▶ **Requirement**: Should a line below contain the word "patch", report it.
Start of Available data
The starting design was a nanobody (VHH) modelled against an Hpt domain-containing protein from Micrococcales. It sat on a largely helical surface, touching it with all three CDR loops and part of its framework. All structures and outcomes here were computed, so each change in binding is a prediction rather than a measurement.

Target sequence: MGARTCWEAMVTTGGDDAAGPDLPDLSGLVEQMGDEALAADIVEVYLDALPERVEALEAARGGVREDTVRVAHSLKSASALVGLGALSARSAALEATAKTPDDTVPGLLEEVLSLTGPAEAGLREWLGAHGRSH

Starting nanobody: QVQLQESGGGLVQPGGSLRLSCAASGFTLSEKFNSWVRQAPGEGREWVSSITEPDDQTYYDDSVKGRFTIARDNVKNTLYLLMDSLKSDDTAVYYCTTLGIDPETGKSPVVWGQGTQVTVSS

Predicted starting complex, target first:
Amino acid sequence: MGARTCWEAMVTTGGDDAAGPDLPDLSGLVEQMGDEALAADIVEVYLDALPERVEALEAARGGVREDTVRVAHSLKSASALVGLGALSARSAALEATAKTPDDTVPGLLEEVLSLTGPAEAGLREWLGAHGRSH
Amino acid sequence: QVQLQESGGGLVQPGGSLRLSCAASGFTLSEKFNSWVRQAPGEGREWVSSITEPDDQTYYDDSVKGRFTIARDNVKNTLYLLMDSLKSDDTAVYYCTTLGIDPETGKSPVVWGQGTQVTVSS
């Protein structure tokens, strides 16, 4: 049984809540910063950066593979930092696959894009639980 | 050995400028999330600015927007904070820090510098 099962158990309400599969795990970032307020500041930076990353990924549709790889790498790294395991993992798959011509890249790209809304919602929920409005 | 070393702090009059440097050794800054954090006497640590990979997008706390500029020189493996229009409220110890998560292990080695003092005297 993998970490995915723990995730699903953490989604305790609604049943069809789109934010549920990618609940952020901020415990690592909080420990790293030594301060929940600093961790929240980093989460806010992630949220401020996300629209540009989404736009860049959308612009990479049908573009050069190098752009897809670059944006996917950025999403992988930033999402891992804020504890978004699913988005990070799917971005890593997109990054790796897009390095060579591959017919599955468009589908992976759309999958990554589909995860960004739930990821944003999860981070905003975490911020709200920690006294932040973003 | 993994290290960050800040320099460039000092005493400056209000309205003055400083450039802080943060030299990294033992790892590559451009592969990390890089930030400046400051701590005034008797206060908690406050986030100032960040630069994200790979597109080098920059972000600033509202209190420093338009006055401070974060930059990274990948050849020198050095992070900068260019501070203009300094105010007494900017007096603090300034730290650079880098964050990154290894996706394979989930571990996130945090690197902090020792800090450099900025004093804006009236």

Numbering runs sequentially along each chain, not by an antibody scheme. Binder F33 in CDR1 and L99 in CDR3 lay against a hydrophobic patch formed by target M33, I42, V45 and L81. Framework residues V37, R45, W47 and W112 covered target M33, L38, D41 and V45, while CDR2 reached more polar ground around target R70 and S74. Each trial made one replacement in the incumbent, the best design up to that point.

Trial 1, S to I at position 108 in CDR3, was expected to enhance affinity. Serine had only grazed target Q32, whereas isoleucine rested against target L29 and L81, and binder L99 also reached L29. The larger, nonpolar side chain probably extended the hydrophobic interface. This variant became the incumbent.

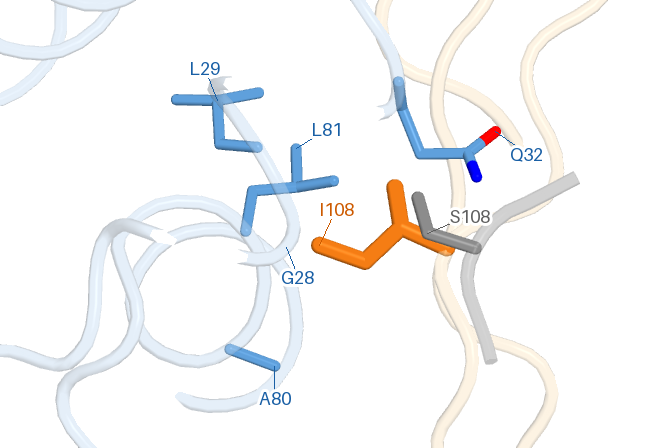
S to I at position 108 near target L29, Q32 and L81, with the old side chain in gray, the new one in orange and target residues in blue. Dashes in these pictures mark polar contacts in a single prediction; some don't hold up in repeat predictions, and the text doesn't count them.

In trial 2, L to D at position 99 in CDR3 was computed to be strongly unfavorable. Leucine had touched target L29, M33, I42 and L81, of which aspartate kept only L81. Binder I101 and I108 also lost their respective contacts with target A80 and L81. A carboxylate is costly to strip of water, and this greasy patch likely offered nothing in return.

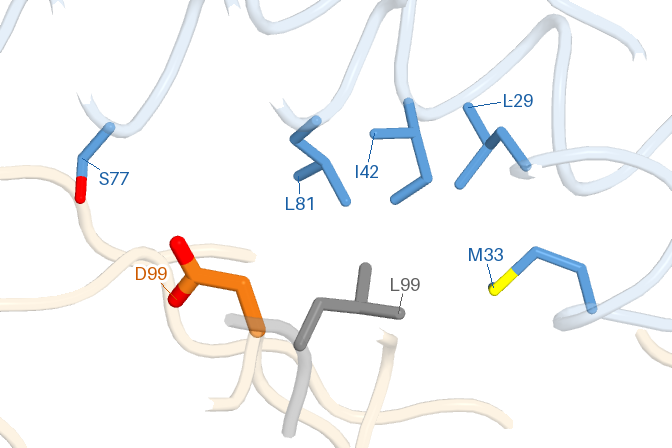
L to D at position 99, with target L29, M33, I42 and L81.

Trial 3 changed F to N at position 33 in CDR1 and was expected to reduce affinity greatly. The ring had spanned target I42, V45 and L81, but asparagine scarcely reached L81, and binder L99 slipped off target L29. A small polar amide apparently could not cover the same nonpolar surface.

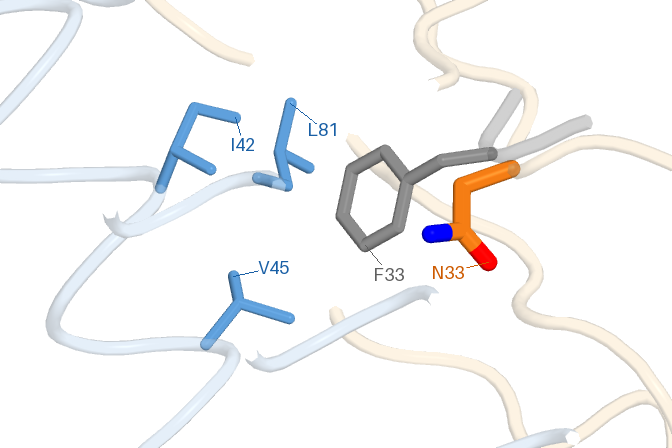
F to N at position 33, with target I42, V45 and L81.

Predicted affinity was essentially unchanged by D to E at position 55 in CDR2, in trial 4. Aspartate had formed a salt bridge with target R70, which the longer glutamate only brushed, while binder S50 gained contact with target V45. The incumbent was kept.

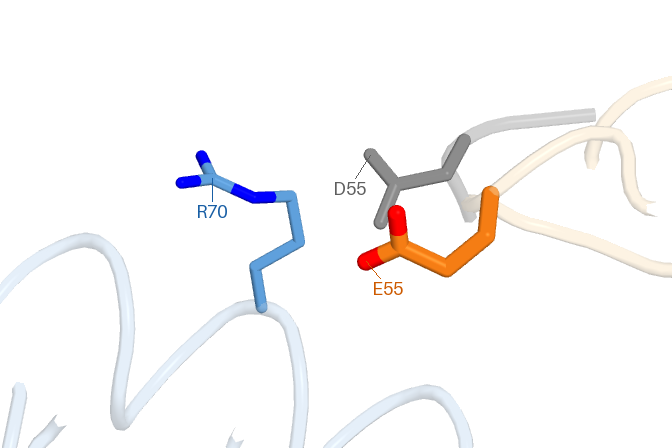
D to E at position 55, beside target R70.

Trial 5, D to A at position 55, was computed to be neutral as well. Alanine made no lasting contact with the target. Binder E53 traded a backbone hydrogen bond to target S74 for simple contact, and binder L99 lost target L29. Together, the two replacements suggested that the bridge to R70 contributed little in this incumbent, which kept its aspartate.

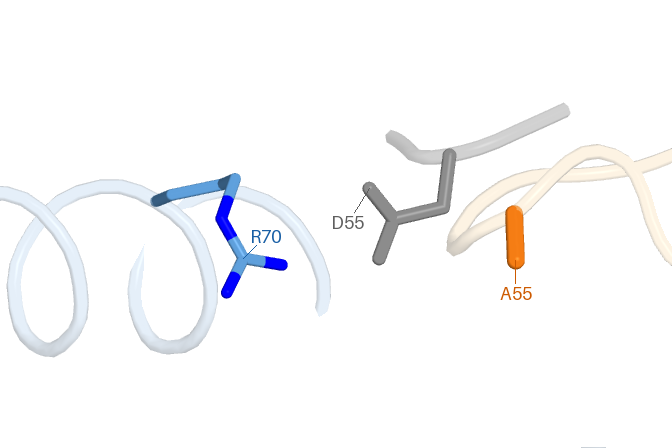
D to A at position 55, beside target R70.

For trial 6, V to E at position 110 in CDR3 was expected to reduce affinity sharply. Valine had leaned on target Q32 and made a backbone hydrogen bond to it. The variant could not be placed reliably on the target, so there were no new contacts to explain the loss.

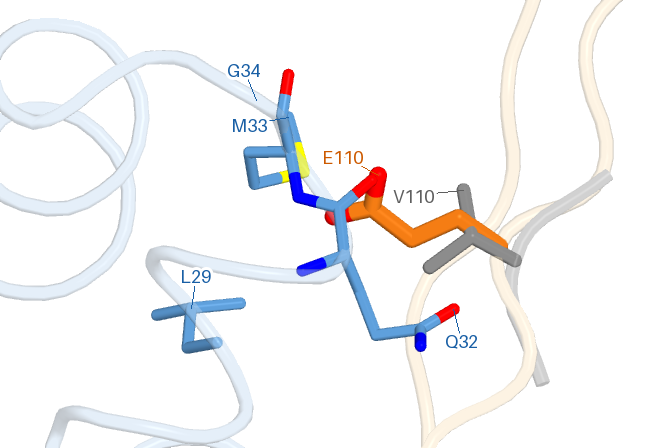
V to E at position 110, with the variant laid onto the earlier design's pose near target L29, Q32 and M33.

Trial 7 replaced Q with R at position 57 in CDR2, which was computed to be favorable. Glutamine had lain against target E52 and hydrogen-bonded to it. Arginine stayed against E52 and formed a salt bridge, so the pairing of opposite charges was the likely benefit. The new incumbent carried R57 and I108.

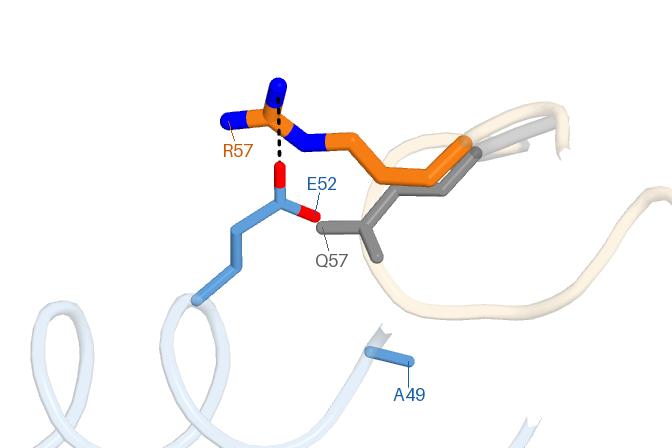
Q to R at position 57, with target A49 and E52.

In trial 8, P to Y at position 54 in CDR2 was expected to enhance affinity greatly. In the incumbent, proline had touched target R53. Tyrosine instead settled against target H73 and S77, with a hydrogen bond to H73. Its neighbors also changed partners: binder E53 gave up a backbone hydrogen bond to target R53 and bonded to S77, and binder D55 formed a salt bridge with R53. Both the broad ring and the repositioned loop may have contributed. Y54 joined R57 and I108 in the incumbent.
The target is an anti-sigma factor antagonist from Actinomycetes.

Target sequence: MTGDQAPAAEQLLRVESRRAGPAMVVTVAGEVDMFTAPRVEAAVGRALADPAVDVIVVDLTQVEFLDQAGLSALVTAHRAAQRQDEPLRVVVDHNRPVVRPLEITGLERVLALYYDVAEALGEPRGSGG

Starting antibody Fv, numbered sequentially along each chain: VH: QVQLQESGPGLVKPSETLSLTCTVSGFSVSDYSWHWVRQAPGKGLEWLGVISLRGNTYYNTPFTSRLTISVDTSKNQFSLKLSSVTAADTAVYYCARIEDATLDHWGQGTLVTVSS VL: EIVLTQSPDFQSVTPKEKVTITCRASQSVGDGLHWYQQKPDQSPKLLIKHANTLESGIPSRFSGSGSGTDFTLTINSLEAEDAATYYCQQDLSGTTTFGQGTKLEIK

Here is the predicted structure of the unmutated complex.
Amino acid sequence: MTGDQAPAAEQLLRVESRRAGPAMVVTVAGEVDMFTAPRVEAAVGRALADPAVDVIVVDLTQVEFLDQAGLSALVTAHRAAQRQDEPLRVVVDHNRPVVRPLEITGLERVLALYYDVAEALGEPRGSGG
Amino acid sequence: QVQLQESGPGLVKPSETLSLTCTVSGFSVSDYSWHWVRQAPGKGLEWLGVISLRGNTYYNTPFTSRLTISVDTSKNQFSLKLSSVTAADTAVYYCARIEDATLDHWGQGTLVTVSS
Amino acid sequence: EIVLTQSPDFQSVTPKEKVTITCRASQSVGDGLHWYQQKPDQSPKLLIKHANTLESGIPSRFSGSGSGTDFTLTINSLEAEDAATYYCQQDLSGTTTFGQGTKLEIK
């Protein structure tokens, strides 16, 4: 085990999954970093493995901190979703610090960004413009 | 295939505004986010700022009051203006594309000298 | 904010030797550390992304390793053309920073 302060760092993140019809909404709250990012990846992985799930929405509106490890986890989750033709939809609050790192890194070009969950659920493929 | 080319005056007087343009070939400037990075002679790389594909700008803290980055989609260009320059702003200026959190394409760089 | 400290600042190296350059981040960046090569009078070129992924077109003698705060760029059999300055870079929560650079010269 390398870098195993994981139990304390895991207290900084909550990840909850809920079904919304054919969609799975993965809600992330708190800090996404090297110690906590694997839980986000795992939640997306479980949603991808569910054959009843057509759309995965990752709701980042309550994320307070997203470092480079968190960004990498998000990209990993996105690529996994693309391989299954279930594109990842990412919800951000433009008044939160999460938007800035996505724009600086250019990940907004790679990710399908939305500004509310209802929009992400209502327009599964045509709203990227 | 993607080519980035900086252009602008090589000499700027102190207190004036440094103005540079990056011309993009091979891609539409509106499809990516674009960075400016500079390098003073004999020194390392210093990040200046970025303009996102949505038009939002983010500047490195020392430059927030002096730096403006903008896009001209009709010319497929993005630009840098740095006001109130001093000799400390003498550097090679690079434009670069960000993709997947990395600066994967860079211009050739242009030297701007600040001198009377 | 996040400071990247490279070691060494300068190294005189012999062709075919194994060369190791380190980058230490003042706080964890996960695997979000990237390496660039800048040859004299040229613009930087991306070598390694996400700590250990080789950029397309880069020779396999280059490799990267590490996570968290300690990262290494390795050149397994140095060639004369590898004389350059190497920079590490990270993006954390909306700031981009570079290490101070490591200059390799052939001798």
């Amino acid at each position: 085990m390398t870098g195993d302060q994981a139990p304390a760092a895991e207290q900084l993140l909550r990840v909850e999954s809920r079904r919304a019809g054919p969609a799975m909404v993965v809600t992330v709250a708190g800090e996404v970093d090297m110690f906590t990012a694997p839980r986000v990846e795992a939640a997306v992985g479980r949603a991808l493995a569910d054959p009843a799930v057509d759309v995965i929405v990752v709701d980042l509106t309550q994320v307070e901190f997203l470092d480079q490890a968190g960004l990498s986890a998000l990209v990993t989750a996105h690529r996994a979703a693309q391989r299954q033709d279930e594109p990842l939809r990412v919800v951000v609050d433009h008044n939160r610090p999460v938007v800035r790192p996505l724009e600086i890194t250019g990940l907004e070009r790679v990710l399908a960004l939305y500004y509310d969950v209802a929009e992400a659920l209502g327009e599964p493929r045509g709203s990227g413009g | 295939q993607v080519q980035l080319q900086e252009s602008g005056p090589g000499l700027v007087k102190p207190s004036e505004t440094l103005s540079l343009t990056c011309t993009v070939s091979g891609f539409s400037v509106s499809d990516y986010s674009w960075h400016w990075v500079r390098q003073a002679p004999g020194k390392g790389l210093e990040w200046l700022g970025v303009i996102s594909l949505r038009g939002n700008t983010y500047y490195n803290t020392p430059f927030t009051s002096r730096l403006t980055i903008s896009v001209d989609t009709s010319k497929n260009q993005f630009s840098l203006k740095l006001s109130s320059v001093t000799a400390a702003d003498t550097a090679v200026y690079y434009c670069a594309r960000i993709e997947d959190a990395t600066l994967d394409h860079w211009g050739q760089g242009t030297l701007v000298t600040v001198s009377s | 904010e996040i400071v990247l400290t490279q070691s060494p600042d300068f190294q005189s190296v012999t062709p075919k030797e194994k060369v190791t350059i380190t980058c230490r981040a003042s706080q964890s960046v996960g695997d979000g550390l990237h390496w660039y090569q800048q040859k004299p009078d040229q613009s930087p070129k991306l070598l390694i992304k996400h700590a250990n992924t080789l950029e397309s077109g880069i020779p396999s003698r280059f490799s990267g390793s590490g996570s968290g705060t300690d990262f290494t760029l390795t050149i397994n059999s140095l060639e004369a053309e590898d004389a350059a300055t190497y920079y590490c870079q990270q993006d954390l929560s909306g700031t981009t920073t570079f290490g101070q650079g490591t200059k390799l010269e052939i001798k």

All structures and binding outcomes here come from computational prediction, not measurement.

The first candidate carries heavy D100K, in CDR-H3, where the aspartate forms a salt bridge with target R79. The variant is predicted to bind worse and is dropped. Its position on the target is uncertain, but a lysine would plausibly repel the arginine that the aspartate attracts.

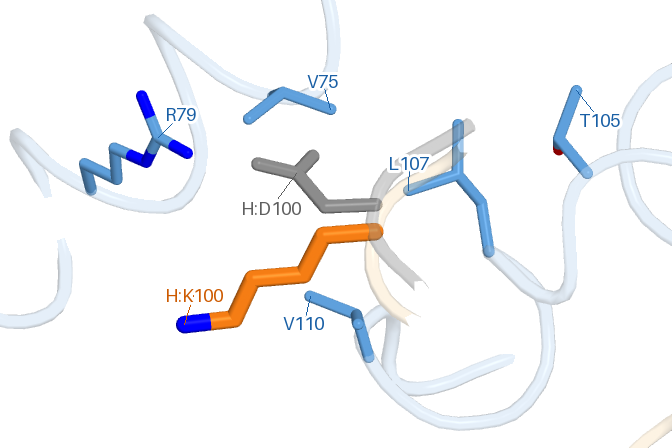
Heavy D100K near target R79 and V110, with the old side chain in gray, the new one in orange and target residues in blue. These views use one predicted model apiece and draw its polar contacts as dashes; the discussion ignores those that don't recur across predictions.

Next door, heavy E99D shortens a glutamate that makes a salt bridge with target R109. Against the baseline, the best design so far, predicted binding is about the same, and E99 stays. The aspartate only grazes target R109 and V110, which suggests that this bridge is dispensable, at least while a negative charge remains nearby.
End of Available data
▶ **Finished task**:
Numbering runs sequentially along each chain, not by an antibody scheme. Binder F33 in CDR1 and L99 in CDR3 lay against a hydrophobic patch formed by target M33, I42, V45 and L81. Framework residues V37, R45, W47 and W112 covered target M33, L38, D41 and V45, while CDR2 reached more polar ground around target R70 and S74. Each trial made one replacement in the incumbent, the best design up to that point.
In trial 2, L to D at position 99 in CDR3 was computed to be strongly unfavorable. Leucine had touched target L29, M33, I42 and L81, of which aspartate kept only L81. Binder I101 and I108 also lost their respective contacts with target A80 and L81. A carboxylate is costly to strip of water, and this greasy patch likely offered nothing in return.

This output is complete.